For over a decade, the APDP has been trying to create a memorial to the disappeared, but the Indian-backed government in Jammu Kashmir has consistently stonewalled the process.
‘Common struggle’
A sketch of Ahangar’s son, Javaid Ahmad, adorns the page for the month of August on the 2016 calendar.
Ahmad never returned home after being picked up by Indian troops in August of 1990 in Srinagar’s Batamaloo neighborhood. He was 17 at the time.
Ahangar says she has looked for her son in every prison, every army camp, and every torture center she could find in the region.
"At first I was told by police and army men that they had my son, but -- as time passed -- they said they had no knowledge of him," she said.

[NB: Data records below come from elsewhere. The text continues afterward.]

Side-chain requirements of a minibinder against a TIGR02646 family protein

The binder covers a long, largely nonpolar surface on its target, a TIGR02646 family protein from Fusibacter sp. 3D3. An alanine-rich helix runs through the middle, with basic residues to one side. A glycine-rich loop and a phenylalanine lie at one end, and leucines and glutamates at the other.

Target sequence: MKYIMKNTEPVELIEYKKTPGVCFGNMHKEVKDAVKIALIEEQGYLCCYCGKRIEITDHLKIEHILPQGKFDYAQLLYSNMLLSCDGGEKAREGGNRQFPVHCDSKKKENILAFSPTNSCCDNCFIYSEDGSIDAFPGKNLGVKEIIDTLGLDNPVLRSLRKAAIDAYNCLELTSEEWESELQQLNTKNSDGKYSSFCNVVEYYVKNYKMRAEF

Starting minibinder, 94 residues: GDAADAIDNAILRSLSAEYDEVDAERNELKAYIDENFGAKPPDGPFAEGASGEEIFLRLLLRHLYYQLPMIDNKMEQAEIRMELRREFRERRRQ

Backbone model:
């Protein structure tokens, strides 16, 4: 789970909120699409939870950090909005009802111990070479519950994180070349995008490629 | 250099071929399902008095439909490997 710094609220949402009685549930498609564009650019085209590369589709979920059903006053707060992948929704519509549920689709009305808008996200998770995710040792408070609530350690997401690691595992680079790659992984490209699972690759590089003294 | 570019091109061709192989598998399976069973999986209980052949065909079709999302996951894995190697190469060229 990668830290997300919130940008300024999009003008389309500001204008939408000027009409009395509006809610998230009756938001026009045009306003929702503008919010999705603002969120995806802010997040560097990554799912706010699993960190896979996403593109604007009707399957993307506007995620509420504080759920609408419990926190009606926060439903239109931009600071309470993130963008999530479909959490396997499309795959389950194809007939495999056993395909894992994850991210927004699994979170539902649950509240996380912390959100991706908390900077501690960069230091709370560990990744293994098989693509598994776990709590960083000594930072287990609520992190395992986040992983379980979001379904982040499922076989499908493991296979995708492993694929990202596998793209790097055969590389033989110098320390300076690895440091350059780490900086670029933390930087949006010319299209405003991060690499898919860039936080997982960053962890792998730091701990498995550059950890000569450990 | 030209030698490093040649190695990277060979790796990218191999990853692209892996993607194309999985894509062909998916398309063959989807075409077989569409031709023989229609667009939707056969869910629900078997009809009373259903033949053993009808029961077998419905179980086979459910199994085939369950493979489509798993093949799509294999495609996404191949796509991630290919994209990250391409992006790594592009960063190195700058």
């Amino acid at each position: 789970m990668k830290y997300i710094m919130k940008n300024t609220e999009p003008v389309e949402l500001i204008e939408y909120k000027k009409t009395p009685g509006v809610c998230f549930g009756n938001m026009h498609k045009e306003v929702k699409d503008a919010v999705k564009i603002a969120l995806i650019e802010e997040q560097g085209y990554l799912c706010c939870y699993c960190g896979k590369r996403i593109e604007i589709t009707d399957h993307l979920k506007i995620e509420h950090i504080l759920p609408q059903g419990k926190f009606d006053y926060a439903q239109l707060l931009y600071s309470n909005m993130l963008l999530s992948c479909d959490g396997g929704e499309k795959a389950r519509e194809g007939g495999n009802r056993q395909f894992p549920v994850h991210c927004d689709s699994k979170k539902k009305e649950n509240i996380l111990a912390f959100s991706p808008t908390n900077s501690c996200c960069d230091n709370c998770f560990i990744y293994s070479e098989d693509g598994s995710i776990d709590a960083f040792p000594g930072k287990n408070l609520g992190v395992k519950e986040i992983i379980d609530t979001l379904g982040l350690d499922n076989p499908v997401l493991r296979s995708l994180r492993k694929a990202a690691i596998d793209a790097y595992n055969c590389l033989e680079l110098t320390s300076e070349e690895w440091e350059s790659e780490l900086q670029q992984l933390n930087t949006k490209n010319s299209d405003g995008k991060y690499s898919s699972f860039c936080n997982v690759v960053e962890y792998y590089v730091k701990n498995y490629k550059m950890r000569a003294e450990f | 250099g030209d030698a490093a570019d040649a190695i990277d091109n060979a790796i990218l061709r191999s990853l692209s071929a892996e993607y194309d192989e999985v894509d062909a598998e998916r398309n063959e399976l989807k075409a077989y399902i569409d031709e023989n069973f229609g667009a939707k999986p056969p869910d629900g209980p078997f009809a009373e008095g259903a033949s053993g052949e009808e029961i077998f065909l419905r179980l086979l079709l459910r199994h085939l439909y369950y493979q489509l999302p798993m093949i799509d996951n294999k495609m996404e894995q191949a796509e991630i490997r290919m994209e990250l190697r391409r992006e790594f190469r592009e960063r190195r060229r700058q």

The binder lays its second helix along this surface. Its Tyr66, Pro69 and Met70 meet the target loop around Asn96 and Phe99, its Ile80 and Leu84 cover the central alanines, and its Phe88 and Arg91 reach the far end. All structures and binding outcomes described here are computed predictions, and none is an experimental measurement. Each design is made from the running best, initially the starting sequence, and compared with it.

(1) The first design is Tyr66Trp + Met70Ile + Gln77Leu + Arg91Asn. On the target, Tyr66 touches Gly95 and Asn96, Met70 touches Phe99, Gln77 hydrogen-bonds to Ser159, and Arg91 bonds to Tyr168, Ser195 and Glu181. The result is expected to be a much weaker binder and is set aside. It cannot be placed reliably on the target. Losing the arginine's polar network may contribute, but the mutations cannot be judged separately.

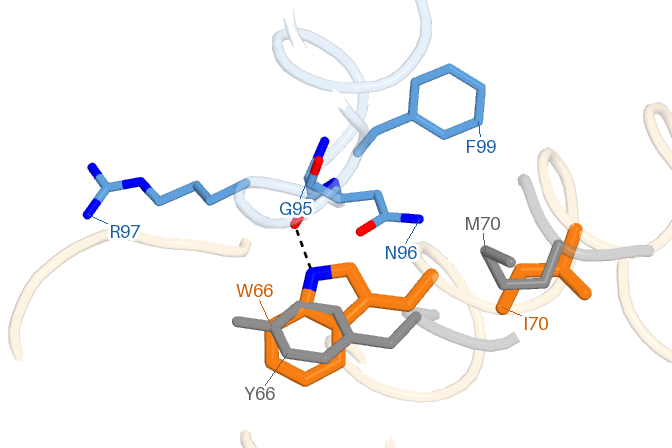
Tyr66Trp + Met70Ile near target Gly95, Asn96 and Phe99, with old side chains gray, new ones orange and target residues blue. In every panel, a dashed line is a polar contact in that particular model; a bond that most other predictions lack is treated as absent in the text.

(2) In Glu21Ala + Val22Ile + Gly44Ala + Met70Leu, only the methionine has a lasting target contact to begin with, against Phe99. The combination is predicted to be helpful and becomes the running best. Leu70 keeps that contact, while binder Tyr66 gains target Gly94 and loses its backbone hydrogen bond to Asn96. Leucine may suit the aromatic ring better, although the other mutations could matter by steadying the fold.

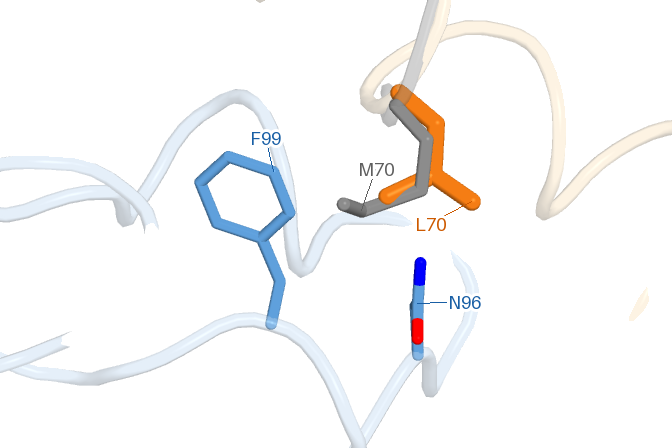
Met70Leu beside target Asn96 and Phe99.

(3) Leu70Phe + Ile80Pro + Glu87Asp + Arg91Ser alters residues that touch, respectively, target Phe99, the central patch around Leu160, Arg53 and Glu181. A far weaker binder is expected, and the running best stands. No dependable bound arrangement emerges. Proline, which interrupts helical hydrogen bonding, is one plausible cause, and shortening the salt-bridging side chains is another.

"During my search, I found hundreds of men and women like me, searching for their vanished loved ones," she added.
"That’s when we established the organization and came together for our common struggle," she told Anadolu Agency.
Some 4,000 copies of the calendar have been printed so far by the APDP, members of which told Anadolu Agency that they planned to distribute the first batch of copies to relatives of the disappeared.

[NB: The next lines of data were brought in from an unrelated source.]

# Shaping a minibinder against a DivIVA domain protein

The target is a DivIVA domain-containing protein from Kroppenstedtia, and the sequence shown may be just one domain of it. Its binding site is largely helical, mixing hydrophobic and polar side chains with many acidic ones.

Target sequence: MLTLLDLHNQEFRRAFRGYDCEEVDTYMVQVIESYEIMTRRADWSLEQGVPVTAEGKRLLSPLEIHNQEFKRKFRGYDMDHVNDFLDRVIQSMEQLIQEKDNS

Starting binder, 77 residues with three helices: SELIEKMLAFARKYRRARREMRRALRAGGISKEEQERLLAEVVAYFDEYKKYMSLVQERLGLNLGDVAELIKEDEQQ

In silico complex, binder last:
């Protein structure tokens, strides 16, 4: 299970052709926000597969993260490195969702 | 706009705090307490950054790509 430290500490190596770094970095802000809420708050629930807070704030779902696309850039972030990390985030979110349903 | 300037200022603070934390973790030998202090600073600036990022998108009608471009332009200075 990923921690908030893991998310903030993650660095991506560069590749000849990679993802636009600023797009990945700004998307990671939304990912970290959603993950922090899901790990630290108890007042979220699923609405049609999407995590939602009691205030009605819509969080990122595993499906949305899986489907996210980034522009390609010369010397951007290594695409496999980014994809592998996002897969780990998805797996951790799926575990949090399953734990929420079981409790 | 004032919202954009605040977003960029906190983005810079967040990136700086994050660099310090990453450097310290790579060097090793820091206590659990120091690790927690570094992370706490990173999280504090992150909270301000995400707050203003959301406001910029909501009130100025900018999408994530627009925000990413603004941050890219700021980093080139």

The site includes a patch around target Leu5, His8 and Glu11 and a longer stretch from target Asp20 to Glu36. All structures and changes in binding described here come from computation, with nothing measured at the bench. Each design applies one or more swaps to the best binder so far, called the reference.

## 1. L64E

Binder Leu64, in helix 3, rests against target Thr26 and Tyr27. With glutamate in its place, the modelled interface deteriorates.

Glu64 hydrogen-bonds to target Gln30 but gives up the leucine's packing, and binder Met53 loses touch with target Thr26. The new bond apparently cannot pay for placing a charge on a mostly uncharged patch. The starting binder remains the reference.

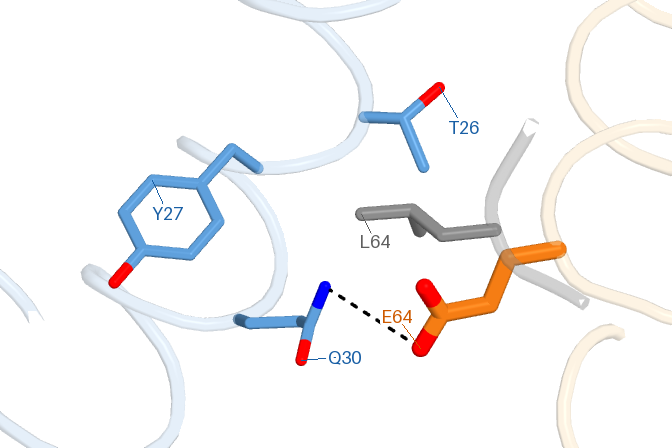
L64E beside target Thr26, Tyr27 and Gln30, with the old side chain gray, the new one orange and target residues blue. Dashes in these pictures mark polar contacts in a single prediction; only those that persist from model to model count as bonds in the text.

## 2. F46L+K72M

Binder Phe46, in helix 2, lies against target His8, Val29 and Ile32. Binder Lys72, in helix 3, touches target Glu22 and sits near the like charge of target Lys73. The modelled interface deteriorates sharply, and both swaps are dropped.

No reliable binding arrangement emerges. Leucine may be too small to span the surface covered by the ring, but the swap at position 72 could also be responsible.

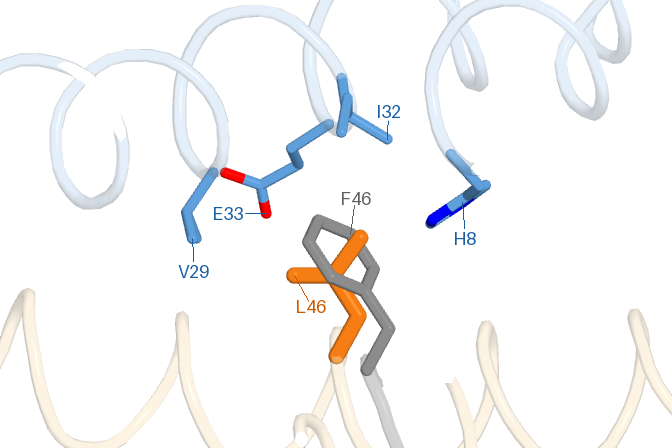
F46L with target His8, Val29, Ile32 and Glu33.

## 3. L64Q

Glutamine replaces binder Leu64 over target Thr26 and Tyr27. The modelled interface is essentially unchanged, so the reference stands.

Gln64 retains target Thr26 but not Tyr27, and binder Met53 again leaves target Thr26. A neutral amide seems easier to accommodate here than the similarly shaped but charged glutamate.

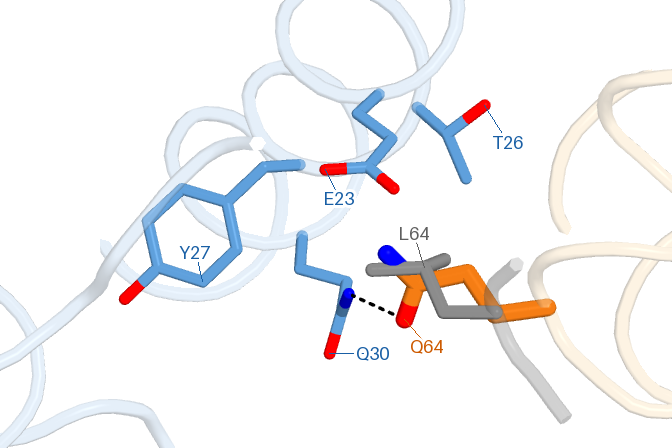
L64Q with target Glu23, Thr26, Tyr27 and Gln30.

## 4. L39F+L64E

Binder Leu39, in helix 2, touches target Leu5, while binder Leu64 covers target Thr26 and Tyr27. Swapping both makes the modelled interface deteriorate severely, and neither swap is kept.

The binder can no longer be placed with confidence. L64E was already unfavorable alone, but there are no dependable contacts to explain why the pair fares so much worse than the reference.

Remaining copies, they said, would be distributed to media organizations, human rights bodies and NGOs.
"Each picture is accompanied by a brief biography of the disappeared person, who arrested them, and who they are survived by," Ahangar explained.

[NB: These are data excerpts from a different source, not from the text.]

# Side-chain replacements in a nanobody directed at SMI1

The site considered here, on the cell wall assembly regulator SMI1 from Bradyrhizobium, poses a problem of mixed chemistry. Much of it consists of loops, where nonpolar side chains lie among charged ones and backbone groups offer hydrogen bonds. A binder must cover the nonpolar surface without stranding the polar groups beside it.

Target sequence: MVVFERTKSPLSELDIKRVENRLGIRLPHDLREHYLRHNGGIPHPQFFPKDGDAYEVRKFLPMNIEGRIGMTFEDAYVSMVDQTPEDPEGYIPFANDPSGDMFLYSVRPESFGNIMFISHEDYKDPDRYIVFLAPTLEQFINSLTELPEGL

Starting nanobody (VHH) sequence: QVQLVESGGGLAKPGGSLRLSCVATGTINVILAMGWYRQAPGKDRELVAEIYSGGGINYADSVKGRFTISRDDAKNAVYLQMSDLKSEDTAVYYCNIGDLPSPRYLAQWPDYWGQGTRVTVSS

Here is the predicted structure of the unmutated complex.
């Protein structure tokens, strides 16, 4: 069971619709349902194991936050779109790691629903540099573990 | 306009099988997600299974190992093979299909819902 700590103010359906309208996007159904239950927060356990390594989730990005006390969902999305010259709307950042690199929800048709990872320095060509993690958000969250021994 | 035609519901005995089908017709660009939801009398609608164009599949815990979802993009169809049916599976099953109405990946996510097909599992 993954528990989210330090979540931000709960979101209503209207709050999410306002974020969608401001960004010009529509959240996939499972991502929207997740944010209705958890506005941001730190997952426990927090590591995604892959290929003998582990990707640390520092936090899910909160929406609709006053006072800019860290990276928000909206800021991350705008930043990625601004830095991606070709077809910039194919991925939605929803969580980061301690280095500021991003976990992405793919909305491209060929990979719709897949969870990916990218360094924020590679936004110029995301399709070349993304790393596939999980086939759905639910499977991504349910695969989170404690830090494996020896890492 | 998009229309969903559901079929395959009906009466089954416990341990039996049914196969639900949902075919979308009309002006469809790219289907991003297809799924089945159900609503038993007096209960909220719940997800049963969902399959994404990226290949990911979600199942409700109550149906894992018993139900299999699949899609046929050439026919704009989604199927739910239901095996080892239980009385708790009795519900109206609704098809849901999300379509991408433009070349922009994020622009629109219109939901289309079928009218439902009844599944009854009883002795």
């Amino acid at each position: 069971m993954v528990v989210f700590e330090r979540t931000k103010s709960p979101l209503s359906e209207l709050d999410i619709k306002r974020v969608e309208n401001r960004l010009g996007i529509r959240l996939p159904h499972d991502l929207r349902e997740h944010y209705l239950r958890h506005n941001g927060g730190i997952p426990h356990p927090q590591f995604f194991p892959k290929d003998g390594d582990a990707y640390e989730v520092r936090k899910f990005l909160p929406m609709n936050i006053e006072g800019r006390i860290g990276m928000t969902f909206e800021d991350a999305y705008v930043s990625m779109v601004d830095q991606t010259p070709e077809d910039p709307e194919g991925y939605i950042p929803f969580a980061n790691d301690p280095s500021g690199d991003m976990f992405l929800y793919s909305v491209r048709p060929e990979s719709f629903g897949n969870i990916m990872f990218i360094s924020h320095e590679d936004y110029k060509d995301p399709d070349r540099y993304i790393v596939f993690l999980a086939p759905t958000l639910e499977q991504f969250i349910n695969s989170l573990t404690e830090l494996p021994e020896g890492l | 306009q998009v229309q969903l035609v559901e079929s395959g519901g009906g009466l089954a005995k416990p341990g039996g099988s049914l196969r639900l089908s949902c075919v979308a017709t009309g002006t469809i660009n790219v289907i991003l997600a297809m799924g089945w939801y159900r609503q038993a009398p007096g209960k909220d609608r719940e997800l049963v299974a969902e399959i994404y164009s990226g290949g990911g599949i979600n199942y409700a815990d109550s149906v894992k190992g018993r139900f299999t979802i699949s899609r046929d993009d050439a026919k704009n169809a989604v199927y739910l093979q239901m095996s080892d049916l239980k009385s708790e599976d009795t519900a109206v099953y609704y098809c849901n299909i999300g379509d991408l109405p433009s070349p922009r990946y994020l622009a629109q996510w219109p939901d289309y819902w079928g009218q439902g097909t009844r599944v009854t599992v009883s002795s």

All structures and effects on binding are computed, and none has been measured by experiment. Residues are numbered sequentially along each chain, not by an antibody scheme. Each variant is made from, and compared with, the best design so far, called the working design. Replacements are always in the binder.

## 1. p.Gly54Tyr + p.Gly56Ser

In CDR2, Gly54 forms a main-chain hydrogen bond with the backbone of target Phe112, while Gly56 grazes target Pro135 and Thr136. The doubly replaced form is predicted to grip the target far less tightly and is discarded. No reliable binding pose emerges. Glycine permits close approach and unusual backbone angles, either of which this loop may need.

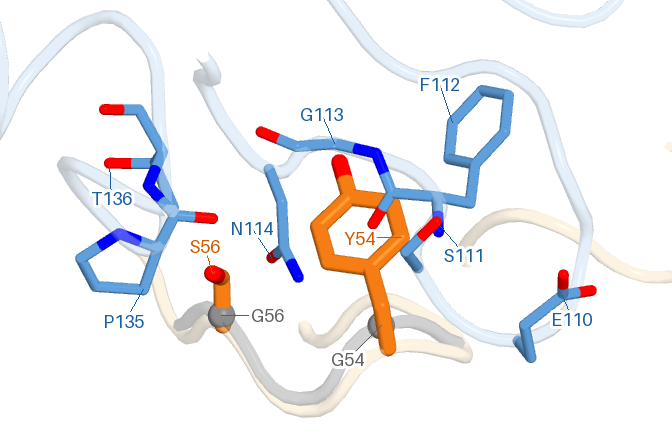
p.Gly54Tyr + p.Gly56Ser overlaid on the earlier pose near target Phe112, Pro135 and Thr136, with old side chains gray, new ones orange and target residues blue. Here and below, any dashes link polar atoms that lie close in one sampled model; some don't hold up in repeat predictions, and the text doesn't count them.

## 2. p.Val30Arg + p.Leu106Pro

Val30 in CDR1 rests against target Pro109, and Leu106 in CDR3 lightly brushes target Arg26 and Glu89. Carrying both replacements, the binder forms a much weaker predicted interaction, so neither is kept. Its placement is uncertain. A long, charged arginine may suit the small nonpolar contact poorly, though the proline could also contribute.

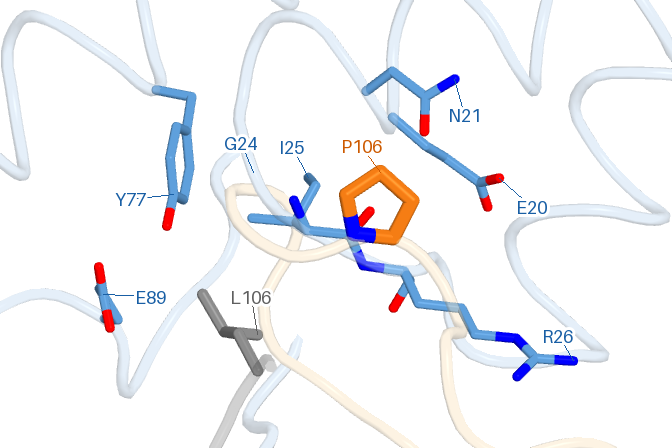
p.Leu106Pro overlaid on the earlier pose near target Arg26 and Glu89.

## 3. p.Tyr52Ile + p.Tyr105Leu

"We want these people to be in front of our eyes for an entire month, so as to not let ourselves forget our loved ones," she added.
The calendar also carries verses from leftist Pakistani Urdu poet Faiz Ahmad Faiz and 16th-century Kashmiri poetess Habba Khatoon, who was also queen to Kashmir’s last indigenous ruler, Yousuf Shah Chak.
Chak was invited to New Delhi by the Mughal emperor Akbar to discuss peace while their two armies fought. Instead, however, Chak was imprisoned for life by the emperor, bringing Kashmir under Mughal rule (and, later, under a number of foreign rulers).
Kashmir, a Muslim-majority Himalayan region, is held by India and Pakistan in parts and claimed by both in full. A small sliver of Kashmir is also held by China.
Pakistan and India have fought three wars -- in 1948, 1965 and 1971 -- since the partition of the latter in 1947, two of which were fought over Kashmir.
Since 1989, pro-independence groups in Jammu Kashmir have fought Indian rule to demand autonomy or unification with Muslim-majority Pakistan.
More than 70,000 Kashmiris have been killed in the violence, most of them by Indian forces.
India currently maintains over half a million troops in the part of the region under its control.